HA is a problem many women face. It’s a condition where the hypothalamus is suppressed because your body doesn’t feel it’s safe to spend energy on “silly” things like hormones. And honestly? I get it. I had just forced my body up a 20,000-foot volcano on no sleep—of course it wasn’t thinking about reproduction. Lots of girls and women have HA, and some women who are on the BC pill don’t even know they might have it! But just because something is common doesn’t mean it’s healthy—and it’s about much more than just having kids.
Healthy hormones are crucial for so much more than reproduction. In the short term, low estrogen can lead to fatigue, mood swings, sleep disturbances, and brain fog to name a few. Over time, it can contribute to serious health issues like early-onset osteopenia and negative impacts on your cardiovascular and brain health. I’ve always valued my long-term health above all else, and I knew I had to make some serious changes. This meant prioritizing hormonal health and drastically decreasing all kinds of stress.


My new mission was simple, to go “all in”. This term is from an HA recovery guidebook (pictured above) which basically means to eat more and more frequently (at least 2,500 calories a day, every 3-4 hours, prioritizing fats and carbs), and then completely stop all high-intensity exercise. No running. No HITT. I guess also no going on the stair stepper with an oxygen deprivation mask?
The Slow Road to Recovery
A prescription to sit around and eat more sounds great, but HA recovery is kind of a bitch. The first time I recovered from HA, it took a whole year of “all in”. I am hopeful/expectant that this time won’t last nearly that long. However, recovering from under-fueling is incredibly counterintuitive. I need to eat more, but my digestion is sluggish. I need to rest, but my anxiety is heightened. I am tired all day, then wired at night. I miss the endorphin rush of a good run and I sometimes feel sad seeing my friends’ adventures on Strava.

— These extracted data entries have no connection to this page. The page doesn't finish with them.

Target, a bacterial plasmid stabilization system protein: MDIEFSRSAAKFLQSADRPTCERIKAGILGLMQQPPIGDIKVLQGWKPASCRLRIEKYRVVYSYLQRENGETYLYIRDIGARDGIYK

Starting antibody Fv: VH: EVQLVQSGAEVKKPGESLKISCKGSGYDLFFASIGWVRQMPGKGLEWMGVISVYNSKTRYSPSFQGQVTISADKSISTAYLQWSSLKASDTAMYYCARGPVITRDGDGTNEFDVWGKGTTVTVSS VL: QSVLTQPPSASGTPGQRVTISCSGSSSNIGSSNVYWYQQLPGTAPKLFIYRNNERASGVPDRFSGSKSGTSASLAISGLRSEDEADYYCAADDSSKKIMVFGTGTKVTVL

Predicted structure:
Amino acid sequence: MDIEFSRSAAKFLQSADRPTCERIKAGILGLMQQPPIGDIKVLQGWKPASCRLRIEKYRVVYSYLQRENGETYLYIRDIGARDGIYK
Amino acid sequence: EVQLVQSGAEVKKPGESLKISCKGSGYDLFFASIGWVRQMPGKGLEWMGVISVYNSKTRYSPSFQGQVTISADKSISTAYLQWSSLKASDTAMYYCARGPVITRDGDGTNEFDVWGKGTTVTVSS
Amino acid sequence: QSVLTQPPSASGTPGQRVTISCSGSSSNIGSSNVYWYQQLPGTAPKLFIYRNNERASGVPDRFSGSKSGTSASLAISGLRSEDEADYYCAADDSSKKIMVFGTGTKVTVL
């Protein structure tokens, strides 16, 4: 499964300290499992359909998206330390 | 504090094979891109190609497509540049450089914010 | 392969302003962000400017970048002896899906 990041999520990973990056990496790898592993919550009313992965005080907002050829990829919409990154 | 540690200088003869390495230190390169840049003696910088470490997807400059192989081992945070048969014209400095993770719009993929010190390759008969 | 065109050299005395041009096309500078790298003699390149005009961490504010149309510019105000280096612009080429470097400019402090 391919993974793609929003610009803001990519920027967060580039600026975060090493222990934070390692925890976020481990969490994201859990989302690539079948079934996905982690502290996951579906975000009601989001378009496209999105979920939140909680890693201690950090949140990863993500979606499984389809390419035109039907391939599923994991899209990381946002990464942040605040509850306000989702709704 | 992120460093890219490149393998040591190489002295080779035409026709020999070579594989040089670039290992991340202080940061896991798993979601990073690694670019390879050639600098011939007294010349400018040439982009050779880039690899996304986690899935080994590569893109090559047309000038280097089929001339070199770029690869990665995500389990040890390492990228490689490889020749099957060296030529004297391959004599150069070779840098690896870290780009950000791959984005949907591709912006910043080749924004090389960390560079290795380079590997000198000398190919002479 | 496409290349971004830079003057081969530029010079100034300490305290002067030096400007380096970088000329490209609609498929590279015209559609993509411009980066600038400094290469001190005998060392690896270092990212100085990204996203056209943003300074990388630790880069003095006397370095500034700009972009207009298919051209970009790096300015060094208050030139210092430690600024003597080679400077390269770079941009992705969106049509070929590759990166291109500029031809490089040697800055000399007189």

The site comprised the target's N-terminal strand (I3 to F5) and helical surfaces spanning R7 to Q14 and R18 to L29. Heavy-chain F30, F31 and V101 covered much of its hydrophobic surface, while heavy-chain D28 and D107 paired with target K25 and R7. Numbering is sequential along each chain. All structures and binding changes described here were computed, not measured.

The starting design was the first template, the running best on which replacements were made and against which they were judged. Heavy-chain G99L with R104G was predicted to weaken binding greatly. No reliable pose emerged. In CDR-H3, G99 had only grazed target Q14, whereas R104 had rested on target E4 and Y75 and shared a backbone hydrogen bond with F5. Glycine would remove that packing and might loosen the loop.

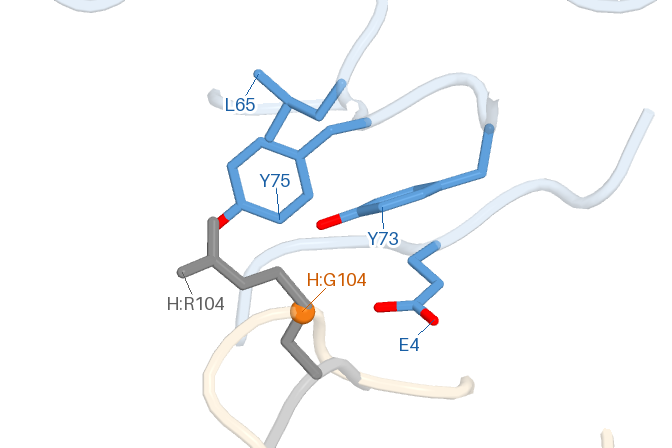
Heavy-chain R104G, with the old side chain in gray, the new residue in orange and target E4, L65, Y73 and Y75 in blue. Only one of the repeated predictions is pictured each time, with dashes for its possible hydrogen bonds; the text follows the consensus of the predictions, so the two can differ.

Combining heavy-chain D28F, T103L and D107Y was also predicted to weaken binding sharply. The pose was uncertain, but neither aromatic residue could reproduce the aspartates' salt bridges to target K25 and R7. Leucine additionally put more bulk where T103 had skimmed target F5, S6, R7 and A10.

I’m also incredibly grateful for my time in the Berkshires. It truly offered me an opportunity to rest. As a summer camp nurse, my job was way less intense than the hospital, with ample time for bathroom and meal breaks. I was provided with genuinely yummy and nutritious meals, snacks, and desserts. Heck, even laundry was done for us! I traded high-intensity workouts for short walks in the woods, yoga, and even a few dance classes with the kids.
Little by little, I notice things improving. I’m getting hungry for full meals more often, and I am rediscovering the joy in just being outside (realizing I don’t have to be about to die outside in order to enjoy it). I do believe things are slowly getting better, but it takes time. I got my blood work done recently, and it was disappointing to see, but I also recognize the need to continue on.
Some side quests while in the Northeast
Because of this, I’ve decided I need a little more time to heal. I was offered a three-month Telemetry contract in Rhode Island, and I’ve decided to take it. When my body is ready, I’m so eager to get back to Colorado for the mountains, run clubs, and the friends I miss. I’m also genuinely excited for this next chapter. Providence seems like an adorable city with lots of young people and a good music scene. My lease is in a great area (near Brown’s campus), and I am not far to the coast. Also, even though it is not necessarily restful, surfing doesn’t count as HIIT. Surfing has been on my mind to learn for a bit; it’s just not really accessible in Colorado. So with that … catch my future posts about my adventures as a kook on the East Coast!